2023年,玛丽博拉刚刚带领通用创造了近些年的利润纪录,并在过去的35个季度中有34个季度超越华尔街的预期。但来到北京车展,在实地目睹新近涌现竞争对手的蒸蒸日上和通用在华业务的江河日下后,超级玛丽高兴不起来。
去年,上汽通用的销量在六连降后来到100万辆,雪佛兰、别克、凯迪拉克三大品牌同步下滑。今年一季度,上汽通用为通用贡献1亿美元亏损,截至上半年,上汽通用销量同比下滑近50%。
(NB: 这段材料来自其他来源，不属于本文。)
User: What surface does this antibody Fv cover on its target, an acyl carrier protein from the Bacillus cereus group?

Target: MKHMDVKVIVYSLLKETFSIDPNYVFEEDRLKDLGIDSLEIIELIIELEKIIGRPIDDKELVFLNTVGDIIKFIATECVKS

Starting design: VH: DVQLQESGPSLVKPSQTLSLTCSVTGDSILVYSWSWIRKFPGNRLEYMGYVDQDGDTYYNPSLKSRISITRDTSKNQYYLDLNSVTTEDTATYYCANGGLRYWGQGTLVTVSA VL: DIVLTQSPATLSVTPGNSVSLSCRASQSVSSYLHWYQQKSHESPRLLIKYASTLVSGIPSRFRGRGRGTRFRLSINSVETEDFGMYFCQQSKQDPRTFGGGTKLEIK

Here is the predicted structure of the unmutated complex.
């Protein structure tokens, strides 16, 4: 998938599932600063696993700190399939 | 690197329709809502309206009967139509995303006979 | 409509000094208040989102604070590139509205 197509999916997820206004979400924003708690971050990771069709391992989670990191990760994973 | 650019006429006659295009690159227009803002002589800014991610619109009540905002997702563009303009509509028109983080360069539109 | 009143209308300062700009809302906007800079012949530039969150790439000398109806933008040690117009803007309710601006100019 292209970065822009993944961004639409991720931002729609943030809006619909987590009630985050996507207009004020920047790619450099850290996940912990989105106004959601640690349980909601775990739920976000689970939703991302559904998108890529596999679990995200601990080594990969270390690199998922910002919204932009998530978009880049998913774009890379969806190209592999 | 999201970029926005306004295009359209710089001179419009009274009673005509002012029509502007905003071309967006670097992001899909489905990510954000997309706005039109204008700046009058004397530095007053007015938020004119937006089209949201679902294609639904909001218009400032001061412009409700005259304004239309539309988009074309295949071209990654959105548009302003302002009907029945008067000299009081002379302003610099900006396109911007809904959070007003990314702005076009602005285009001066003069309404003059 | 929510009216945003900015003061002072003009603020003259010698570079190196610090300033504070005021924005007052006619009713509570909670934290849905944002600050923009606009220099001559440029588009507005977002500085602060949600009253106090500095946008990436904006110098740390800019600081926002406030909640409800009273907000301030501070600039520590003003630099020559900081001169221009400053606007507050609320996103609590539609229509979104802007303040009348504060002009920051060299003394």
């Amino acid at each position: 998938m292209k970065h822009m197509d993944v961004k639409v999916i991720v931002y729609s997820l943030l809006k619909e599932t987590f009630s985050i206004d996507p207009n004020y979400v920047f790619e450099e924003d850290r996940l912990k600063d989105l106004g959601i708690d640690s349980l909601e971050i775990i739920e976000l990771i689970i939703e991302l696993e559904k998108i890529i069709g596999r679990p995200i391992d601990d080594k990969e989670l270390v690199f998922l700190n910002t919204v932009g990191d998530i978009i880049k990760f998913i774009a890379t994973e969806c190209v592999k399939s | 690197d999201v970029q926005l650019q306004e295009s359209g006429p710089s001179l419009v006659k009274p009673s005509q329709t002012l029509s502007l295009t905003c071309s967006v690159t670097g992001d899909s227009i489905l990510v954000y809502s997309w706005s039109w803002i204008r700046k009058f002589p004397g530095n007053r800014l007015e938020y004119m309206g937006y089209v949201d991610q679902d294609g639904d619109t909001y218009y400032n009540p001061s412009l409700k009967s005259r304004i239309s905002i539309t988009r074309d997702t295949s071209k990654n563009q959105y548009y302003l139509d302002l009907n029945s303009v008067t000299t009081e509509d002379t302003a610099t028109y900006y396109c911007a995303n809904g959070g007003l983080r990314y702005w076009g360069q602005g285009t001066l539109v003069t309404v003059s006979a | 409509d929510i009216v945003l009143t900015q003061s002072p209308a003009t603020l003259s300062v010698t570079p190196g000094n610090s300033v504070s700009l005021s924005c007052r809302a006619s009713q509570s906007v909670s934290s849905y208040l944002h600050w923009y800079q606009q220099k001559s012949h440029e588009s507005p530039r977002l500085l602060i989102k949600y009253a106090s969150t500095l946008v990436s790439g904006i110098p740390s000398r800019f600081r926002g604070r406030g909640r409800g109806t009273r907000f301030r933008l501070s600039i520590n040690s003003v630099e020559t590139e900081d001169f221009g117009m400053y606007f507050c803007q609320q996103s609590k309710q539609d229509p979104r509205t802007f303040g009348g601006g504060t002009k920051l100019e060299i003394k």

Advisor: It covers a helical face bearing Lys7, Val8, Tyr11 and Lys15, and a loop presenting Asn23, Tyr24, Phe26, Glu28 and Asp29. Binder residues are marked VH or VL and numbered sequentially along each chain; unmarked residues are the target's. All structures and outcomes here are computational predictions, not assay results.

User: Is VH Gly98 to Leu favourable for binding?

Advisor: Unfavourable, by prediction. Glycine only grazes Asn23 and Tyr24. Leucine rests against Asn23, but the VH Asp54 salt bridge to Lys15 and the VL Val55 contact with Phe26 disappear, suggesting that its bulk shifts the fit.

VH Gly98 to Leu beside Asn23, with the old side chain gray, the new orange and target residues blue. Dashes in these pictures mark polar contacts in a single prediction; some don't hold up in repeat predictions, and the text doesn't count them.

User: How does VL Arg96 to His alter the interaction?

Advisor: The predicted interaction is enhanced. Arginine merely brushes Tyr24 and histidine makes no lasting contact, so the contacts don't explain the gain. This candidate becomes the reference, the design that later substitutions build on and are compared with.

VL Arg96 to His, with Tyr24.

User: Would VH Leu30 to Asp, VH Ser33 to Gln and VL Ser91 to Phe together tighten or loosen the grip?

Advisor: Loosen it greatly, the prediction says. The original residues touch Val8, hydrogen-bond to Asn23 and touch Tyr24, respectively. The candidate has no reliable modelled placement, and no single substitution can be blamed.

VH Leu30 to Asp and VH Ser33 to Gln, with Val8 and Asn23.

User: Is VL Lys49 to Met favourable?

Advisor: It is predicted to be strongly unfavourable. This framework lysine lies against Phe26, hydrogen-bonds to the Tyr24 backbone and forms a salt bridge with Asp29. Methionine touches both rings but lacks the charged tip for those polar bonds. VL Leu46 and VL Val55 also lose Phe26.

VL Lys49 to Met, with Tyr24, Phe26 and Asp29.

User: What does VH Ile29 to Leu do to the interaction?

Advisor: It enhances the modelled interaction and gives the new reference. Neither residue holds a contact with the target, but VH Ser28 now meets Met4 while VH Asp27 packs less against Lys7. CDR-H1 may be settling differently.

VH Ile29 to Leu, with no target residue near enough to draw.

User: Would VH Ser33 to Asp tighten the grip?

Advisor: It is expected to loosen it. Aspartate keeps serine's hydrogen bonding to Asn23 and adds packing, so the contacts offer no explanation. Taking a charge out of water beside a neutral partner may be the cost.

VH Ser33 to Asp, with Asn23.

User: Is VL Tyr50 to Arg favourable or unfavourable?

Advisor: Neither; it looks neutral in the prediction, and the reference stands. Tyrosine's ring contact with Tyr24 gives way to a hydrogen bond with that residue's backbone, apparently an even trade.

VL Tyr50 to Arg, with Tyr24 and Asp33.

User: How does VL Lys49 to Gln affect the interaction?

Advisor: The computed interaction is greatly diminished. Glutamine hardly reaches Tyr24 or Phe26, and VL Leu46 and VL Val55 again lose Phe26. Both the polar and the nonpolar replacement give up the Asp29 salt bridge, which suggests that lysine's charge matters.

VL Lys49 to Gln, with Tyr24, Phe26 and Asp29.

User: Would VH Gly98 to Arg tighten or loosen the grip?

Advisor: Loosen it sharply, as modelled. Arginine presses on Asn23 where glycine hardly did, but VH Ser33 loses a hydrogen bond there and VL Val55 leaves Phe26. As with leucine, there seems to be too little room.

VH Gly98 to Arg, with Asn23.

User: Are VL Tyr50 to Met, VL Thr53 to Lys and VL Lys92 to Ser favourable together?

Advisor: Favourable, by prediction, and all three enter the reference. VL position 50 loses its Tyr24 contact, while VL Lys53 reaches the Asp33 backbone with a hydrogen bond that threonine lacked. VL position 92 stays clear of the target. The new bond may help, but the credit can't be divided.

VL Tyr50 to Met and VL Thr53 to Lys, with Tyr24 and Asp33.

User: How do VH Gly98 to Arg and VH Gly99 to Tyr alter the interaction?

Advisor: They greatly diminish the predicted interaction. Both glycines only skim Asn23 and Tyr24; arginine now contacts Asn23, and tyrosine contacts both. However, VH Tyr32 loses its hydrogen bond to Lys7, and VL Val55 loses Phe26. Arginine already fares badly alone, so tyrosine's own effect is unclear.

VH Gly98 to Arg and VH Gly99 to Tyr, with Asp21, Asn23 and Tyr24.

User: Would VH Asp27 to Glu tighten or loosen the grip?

止不住的跌势让美银美林分析师在财报电话会上发问:通用是不是该严肃地考虑,关闭或者卖掉中国业务?
01 命运分野在2017
过去十年,通用CEO玛丽·博拉的主要工作可以用一句话概括:把通用从一个低效的全球化汽车帝国,改造成一个挣钱的区域性汽车霸主,筹集利润让通用转型成为一家科技公司。
沿着这条道路,通用集团舍弃了对销量规模的追求,不断撤出非核心市场,停产非核心产品——2017年退出欧洲;2019年在美国停产六款销量不佳的轿车车型,并关停相应的5家工厂;2020年后相继退出印度、泰国、澳大利亚、俄罗斯等市场——从而聚焦中美两个核心市场。
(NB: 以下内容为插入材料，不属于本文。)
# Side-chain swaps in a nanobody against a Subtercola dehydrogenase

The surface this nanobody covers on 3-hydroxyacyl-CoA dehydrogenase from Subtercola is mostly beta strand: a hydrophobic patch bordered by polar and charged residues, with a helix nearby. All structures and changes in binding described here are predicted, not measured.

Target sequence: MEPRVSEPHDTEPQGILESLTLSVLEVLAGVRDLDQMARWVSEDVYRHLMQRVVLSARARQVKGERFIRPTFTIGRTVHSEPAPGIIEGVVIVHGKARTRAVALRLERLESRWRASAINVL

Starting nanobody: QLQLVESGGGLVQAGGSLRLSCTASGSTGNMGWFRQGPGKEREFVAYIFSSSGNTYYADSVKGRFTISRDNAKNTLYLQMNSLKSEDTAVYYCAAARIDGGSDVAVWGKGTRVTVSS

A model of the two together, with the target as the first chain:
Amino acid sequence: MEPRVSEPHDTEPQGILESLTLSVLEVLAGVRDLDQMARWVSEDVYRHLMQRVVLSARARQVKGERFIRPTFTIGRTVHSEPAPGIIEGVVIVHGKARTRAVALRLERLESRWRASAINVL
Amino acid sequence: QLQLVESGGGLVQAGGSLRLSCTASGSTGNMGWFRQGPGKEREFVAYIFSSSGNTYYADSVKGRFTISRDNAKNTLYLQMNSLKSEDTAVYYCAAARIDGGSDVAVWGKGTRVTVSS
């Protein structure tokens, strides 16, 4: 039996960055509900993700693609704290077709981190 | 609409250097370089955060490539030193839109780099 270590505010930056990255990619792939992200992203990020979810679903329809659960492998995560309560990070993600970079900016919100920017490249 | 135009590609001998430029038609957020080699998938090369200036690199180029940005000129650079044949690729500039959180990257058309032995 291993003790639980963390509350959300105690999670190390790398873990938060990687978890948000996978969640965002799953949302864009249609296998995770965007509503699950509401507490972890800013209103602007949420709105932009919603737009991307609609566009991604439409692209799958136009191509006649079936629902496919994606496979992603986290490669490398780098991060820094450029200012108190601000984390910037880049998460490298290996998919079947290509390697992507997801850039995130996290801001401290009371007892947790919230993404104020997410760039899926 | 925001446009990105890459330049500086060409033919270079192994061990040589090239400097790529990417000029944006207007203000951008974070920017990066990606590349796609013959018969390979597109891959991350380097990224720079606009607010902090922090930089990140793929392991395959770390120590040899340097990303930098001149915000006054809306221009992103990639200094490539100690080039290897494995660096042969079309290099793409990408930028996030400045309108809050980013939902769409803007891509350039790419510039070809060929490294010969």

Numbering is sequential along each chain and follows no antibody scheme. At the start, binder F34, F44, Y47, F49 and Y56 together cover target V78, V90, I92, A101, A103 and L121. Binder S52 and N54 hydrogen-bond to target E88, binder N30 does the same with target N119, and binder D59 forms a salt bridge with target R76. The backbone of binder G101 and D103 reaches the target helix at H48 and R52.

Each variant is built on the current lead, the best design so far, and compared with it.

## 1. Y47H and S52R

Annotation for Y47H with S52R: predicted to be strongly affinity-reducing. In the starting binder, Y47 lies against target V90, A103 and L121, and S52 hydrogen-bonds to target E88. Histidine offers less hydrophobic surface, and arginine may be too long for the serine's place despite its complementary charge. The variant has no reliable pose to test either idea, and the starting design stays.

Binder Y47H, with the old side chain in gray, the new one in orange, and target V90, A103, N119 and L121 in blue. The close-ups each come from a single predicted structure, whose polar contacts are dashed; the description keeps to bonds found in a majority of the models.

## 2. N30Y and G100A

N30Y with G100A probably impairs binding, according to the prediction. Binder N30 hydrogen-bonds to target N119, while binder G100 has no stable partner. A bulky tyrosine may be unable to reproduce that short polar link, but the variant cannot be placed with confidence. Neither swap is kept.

但这个选择留下的一个重大bug在于,通用在两个核心市场的核心产品截然不同,在美国通用的基本盘是皮卡和中大型、全尺寸SUV,在中国则是雪佛兰、别克旗下的紧凑车尤其是紧凑级轿车。在2017年,上汽通用与通用总部基本朝着相反的两个方向前进,那是命运的分水岭:
当年别克仅英朗+威朗的组合就销售59万辆,雪佛兰则卖出了45万辆轿车,上汽通用以经济型轿车为绝对主力,继续着扩张步伐,创造了200万辆的在华销量纪录。
曾经的神车英朗已成时代眼泪
通用集团则在这一年将欧洲业务,欧宝与沃克斯豪尔两个品牌卖给了PSA,在战略收缩的道路上蒙眼狂奔。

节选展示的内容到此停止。